More commonly known under the prescription name as valium, benzodiazepines are a class of psycho-active drugs that have been found to treat a variety of symptoms including anxiety, insomnia, asthma, muscle spasms and seizures, alcohol withdrawal, and as a premedication. Structurally, the fusion of a benzene ring and a diazepine ring contribute to the formation of a benzodiazepine. Variances in formations of the drug can be identified by the side-chains attached to the central structure. The overall orientation of these side-chains in a benzodiazepine structure contribute to the highly selective interactions observed with the GABAₐ neurotransmitter. With consideration of the many pathways that form the many types of benzodiazepines, it is understood that some of the structural interactions with the GABAₐ receptor may yield desirable results, such as anxiolytic and sedative pharmacological properties. The Arnold Group in the Department of Chemistry & Biochemistry at UWM has allocated research towards molecules with structural similarities to benzodiazepines, in hopes of discovering a cheaper, more readily available molecule that can biochemically function like an ordinary benzodiazepine. Currently, active molecules of interest include an Xhe74 Ethyl Ester, an Xhe Carboxylic Acid, an Xhe-III-74 compound, and an HZ-166 complex as the primary standard. Differing amounts of the aforementioned compounds are injected into lab mice, and concentrations of active component are observed in different tissues over several time intervals to identify the metabolic processing of the compound throughout the body.
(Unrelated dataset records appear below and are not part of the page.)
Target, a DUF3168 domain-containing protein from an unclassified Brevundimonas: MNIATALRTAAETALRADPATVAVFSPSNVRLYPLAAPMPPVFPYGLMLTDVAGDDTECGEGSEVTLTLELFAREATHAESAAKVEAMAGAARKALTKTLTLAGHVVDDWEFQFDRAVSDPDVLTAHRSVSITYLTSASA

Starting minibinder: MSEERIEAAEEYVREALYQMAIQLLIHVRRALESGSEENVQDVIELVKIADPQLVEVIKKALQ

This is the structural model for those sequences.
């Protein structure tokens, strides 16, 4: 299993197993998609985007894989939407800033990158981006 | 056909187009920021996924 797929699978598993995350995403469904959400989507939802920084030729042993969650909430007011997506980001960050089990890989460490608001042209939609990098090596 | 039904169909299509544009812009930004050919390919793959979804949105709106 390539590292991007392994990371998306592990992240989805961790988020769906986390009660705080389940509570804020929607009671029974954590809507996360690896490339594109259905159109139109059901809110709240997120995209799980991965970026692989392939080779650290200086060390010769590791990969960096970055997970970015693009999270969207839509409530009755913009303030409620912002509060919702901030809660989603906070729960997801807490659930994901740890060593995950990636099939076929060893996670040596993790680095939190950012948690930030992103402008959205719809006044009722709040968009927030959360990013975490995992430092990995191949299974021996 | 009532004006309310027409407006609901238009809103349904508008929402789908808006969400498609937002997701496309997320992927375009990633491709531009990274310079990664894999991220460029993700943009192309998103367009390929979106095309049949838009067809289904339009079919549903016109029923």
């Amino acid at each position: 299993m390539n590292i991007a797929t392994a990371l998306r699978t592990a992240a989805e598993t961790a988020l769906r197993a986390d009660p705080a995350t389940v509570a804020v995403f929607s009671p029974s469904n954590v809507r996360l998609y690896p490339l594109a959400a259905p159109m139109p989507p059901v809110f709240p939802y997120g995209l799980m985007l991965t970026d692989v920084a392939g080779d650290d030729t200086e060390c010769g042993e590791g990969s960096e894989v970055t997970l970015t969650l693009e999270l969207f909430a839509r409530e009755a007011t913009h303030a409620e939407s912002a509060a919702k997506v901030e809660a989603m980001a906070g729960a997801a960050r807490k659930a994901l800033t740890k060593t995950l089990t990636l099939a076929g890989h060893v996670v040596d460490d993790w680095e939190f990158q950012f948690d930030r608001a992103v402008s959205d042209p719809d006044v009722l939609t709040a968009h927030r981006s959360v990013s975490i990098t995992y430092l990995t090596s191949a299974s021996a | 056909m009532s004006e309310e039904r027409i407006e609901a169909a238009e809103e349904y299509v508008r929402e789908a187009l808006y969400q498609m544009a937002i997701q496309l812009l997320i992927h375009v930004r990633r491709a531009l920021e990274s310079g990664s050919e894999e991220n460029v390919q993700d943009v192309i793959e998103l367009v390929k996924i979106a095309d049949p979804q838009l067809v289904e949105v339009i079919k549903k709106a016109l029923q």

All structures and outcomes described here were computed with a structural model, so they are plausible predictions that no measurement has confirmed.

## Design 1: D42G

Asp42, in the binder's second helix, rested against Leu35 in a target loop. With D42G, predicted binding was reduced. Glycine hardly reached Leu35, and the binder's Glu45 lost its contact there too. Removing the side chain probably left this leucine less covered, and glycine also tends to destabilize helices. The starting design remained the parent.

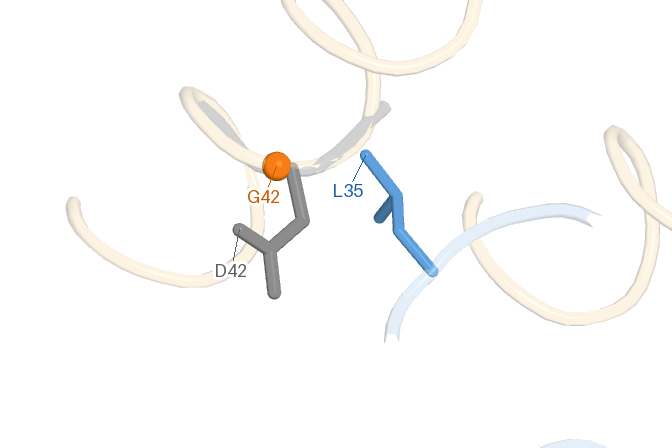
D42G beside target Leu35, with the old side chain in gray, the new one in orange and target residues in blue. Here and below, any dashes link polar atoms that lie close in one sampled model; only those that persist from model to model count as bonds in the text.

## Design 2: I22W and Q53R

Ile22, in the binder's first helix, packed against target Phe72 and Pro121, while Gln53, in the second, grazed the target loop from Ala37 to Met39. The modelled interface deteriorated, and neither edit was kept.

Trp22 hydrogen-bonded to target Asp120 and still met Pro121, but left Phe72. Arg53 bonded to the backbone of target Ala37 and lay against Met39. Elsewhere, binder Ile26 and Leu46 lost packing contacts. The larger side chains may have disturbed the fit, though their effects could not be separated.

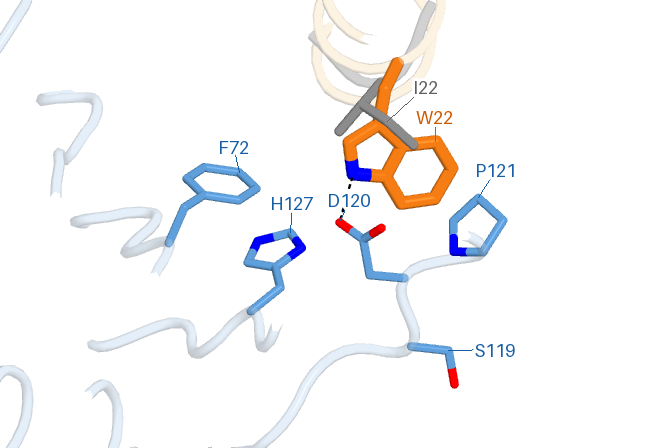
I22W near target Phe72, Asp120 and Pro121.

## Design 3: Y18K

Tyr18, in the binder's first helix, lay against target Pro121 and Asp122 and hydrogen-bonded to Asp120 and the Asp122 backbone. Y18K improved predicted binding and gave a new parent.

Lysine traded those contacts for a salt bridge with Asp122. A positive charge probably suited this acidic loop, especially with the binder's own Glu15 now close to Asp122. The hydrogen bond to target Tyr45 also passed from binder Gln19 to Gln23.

The information provided yields not only hints of the site of biological interaction, but also clues towards the rate and order at which the compound is being metabolized. In conclusion, our current and future research aims to provide further insight to our understanding of different benzodiazepines, and how structural changes to these molecules can impede or enhance a variety of known and unknown biochemical functions within our body. It is of our best interest to continue to identify the unknown possibilities yet to be discovered regarding the structural conformation of these molecules, and to utilize their unique selectivity to develop a novel therapeutic to improve the lives of others.